What are the advantages of bringing a young child to the nursery school? How do children learn at a very young age and why is early emotional development important? These are just a few of the questions we’ve asked Ioana Botez, counsellor and systemic psychotherapist in charge of children’s emotional development at Avenor Nursery. Ioana has 12 years of experience in working with children, following the British Curriculum, designing educational training materials for disadvantaged groups and mediating communication with foreign childcare professionals. 

Avenor College: How can nursery activities help very young children develop self-confidence?

Ioana Botez: Nursery schools help children experiment with all kinds of activities that they have never done before or they wanted to do but they never had the opportunity. Here, children become aware of what they are capable of by: jumping, rolling, practising fine motor skills, role-playing and looking at books. In fact, we start looking at books and developing our passion for books from a very early age.


Role-playing builds language, critical thinking, and social skills as children take on roles and develop their own ideas and stories. This is why it is important for toddlers to be guided in all the new activities they are beginning to experience.


A.C.: How do you approach emotional regulation with children as young as 2 years old?

I.B.: Feelings and behaviour are quite a challenging subject at this age, but that’s why we have togetherness and stories. We are looking at the characters and we are discovering that they have similar feelings to ours, such as: happiness, sadness, anger or fear. Moreover, we learn in an experiential manner that it’s absolutely natural to express the way you feel as long as your emotional self-expression does not hurt others.
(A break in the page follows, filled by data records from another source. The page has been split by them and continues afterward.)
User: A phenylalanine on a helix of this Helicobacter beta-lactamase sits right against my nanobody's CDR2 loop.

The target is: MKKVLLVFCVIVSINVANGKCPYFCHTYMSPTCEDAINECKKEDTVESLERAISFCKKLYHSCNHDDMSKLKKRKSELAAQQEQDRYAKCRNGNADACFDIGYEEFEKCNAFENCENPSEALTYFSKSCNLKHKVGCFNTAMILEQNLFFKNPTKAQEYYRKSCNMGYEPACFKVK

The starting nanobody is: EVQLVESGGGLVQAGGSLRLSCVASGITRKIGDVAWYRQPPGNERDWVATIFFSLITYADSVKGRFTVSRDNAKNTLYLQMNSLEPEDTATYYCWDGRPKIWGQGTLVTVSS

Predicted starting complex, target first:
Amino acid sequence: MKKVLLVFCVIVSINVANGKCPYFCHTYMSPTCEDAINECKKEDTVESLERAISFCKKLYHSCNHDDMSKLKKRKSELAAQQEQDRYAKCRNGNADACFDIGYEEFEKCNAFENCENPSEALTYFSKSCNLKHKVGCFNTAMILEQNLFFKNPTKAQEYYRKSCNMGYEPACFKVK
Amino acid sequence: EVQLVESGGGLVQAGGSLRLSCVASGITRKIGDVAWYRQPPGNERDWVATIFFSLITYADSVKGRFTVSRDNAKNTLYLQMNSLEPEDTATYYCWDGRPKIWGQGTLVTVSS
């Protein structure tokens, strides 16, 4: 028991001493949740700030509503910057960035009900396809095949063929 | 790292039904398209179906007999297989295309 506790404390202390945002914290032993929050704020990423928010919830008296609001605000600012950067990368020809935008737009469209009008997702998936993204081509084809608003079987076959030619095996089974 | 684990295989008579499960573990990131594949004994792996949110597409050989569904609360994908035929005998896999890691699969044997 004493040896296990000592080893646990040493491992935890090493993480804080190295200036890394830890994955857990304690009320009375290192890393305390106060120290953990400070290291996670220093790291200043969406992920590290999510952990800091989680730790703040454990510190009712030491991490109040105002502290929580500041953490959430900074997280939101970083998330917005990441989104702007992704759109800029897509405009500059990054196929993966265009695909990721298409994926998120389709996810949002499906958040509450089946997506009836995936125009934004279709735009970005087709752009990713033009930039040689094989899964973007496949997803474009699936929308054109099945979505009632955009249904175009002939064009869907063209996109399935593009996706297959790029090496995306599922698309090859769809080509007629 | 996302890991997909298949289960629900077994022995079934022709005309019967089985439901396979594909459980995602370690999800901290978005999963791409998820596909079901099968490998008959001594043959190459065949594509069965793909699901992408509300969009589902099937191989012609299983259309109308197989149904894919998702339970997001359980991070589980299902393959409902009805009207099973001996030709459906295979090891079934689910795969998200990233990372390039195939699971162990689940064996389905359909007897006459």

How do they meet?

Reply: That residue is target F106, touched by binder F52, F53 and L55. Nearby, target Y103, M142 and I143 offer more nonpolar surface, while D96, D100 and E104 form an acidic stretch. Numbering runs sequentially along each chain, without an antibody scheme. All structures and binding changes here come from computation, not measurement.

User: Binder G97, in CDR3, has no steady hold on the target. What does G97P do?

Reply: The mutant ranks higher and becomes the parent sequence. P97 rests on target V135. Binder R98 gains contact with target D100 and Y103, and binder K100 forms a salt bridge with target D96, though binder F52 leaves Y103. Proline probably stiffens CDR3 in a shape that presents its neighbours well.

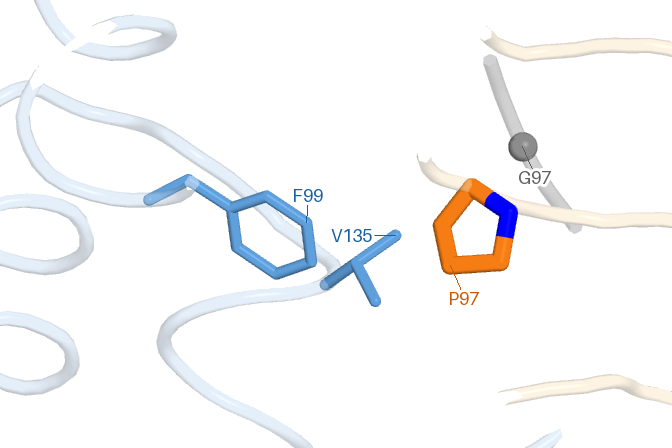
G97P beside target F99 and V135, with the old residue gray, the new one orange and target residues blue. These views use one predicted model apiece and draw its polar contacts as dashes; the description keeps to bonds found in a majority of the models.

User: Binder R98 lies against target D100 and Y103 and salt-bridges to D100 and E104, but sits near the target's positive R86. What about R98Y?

We learn about rules, ways to follow them, but also to break them, because as you may know, at two and three years old, it’s quite fun and useful testing rules as an expression of independence.
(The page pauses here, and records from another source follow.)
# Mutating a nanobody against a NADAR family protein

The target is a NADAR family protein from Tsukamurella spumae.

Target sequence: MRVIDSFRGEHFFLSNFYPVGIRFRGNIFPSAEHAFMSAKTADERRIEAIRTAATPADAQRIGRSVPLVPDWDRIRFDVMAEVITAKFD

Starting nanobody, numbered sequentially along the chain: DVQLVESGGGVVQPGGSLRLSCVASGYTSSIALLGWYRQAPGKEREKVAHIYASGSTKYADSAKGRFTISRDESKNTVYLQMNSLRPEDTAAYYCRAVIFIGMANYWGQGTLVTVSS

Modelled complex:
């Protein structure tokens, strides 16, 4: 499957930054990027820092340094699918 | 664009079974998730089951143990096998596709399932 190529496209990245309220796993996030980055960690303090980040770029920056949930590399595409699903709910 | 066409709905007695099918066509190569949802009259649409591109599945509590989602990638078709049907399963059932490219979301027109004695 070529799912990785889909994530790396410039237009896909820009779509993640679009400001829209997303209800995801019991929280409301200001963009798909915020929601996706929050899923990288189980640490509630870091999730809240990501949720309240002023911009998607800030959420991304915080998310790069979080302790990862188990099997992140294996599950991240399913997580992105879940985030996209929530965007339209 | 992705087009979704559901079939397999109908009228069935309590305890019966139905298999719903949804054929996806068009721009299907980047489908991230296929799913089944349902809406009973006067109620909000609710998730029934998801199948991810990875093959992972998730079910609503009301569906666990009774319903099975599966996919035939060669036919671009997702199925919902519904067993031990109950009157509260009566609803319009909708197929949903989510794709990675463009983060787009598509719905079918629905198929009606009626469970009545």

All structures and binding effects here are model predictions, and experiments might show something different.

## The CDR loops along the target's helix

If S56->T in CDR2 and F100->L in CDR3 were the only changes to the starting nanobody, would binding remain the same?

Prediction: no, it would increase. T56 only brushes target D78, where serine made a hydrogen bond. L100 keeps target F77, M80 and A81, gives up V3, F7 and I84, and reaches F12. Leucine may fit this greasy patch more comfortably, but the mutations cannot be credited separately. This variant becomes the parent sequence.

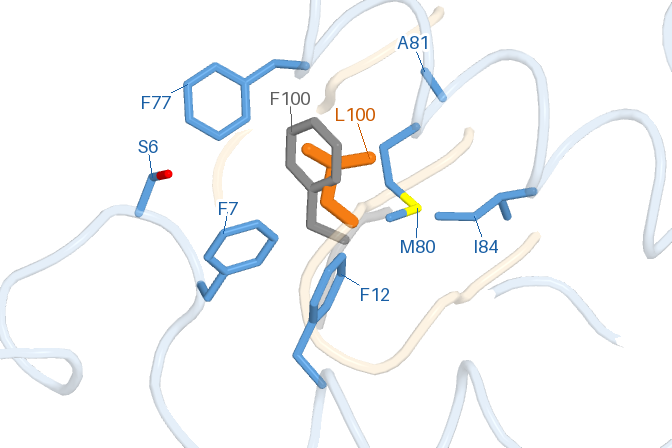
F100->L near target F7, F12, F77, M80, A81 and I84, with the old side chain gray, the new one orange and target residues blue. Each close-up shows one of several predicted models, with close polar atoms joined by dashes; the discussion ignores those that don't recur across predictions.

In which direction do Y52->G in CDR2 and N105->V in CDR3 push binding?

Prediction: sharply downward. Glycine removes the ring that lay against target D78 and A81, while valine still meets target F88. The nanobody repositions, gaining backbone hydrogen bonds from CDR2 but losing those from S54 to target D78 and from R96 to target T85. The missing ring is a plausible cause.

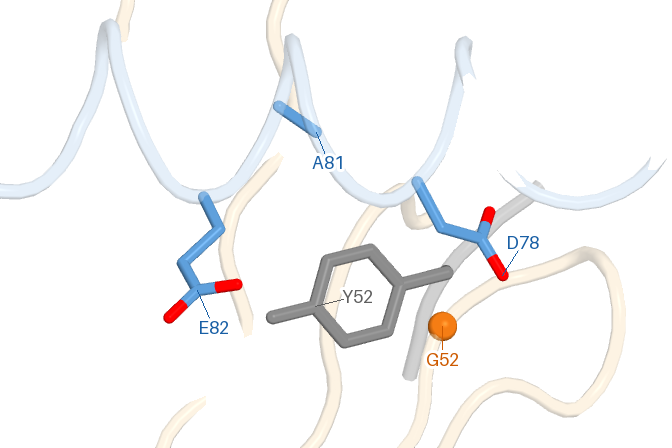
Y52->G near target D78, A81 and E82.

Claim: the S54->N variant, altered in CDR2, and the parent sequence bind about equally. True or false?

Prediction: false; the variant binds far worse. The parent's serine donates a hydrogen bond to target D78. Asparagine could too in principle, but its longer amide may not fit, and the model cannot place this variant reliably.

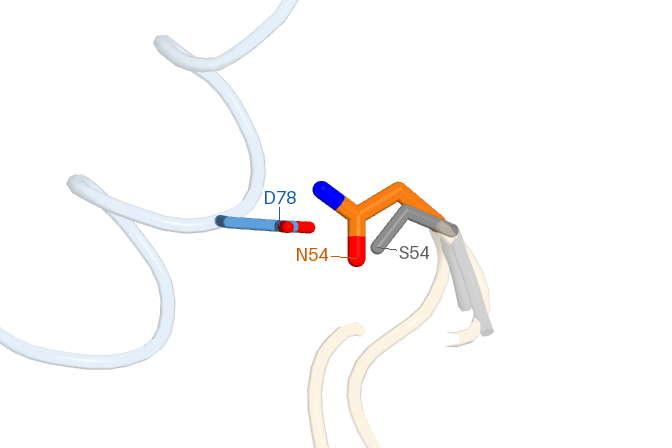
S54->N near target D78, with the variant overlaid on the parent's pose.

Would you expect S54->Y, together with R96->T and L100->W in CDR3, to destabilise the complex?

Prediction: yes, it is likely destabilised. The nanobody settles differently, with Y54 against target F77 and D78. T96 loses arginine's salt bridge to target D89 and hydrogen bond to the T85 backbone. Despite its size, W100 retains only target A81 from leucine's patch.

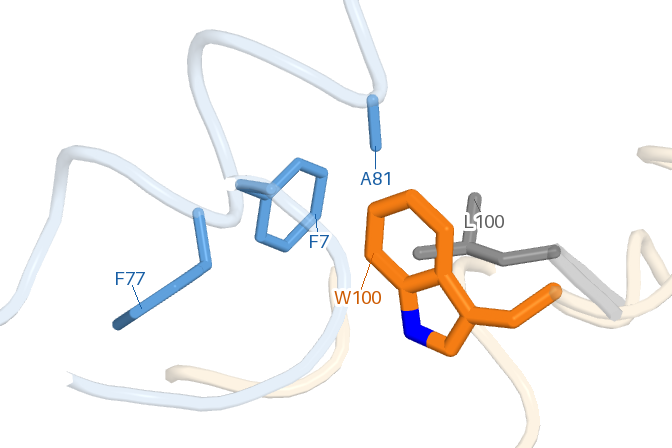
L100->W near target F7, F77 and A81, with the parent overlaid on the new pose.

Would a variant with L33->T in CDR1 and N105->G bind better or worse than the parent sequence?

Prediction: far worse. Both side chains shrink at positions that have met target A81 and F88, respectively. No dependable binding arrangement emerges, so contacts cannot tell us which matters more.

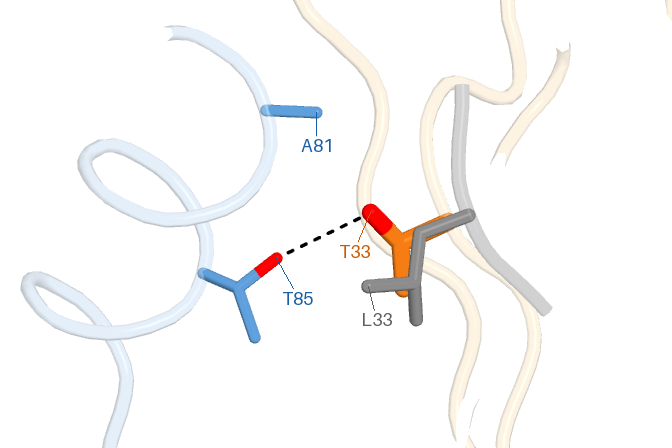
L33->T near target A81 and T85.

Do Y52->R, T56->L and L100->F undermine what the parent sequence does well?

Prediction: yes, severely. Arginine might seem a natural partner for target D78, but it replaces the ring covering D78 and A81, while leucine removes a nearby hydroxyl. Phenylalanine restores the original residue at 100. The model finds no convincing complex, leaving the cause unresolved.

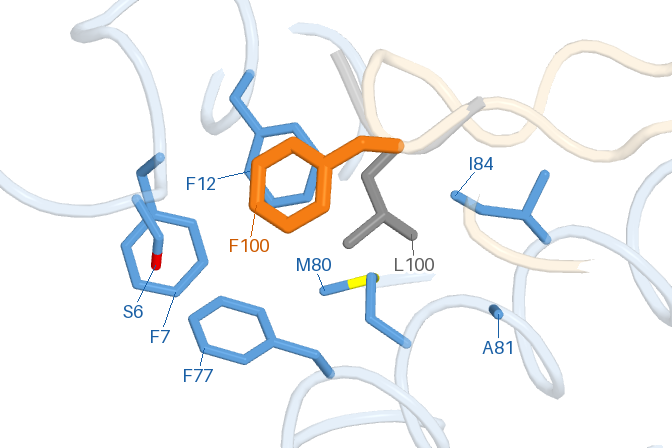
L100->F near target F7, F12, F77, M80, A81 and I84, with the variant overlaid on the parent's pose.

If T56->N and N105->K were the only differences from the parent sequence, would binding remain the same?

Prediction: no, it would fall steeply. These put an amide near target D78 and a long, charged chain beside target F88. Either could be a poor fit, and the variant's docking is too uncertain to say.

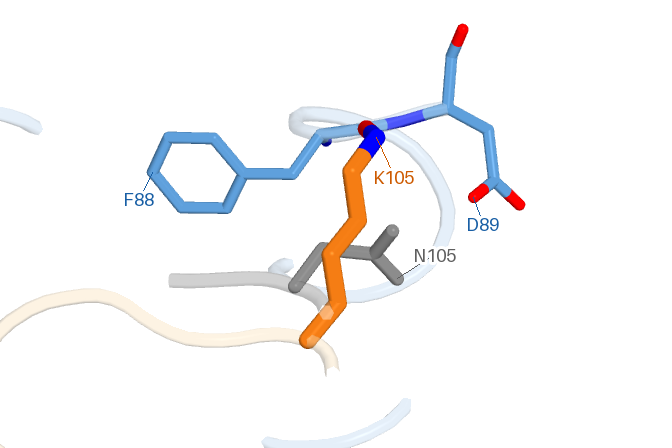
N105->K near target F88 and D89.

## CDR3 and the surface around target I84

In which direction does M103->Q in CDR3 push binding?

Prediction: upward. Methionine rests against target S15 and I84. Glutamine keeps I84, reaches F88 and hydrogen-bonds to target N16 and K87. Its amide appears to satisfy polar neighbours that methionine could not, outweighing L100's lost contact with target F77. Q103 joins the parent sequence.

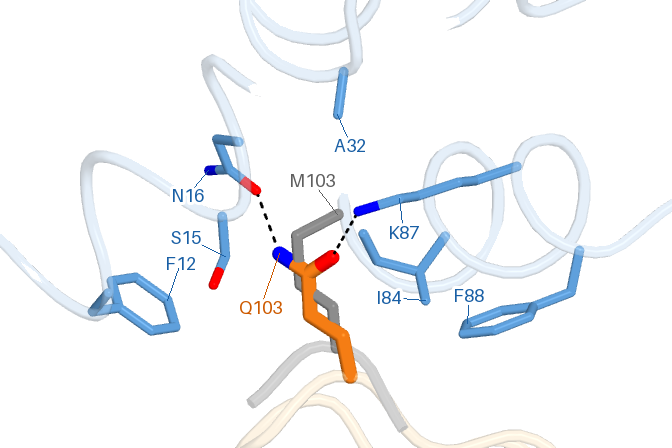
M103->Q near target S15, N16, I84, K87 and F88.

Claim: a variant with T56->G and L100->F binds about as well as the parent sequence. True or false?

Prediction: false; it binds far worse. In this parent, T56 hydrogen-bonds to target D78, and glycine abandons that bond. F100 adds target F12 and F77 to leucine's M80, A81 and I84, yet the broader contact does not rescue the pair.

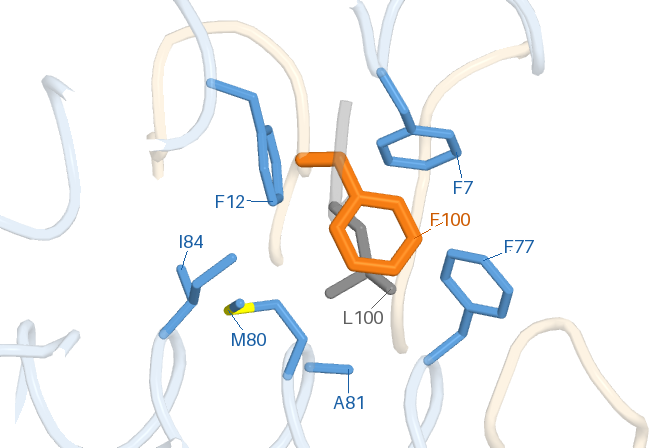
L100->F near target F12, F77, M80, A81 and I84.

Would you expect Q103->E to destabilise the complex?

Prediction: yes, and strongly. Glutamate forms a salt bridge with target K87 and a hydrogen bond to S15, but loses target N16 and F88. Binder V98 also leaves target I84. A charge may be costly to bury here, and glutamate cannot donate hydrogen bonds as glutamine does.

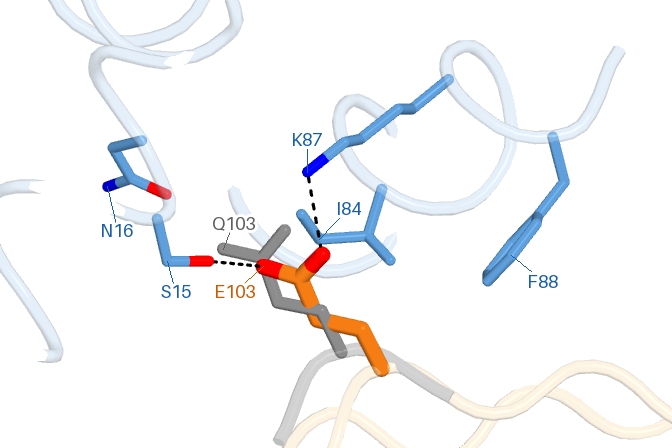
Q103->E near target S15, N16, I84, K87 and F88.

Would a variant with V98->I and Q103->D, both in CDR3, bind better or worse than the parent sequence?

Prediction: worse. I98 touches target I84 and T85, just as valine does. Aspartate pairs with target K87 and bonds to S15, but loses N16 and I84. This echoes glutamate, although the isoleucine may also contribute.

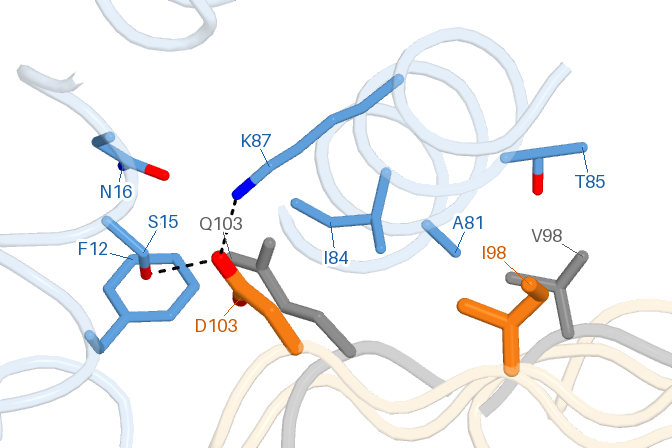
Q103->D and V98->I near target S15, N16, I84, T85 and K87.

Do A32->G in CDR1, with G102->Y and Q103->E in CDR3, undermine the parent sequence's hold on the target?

A.C.: Why are relationships important at this young age?

I.B.: It’s been well known that relationships help children make progress in all areas of development. If you are looking at children playing in different areas of experience, such as the Maths Area, Small World Area, and so on, you will find out that they build on each other’s knowledge with facilitation from an adult. It’s very important to let children socialise with peers for an extended period of time in order to enable environments for them to spend time away from their main carers, develop physically in both fine and gross motor skills, use and perfect language, as well as build positive relationships with confidence.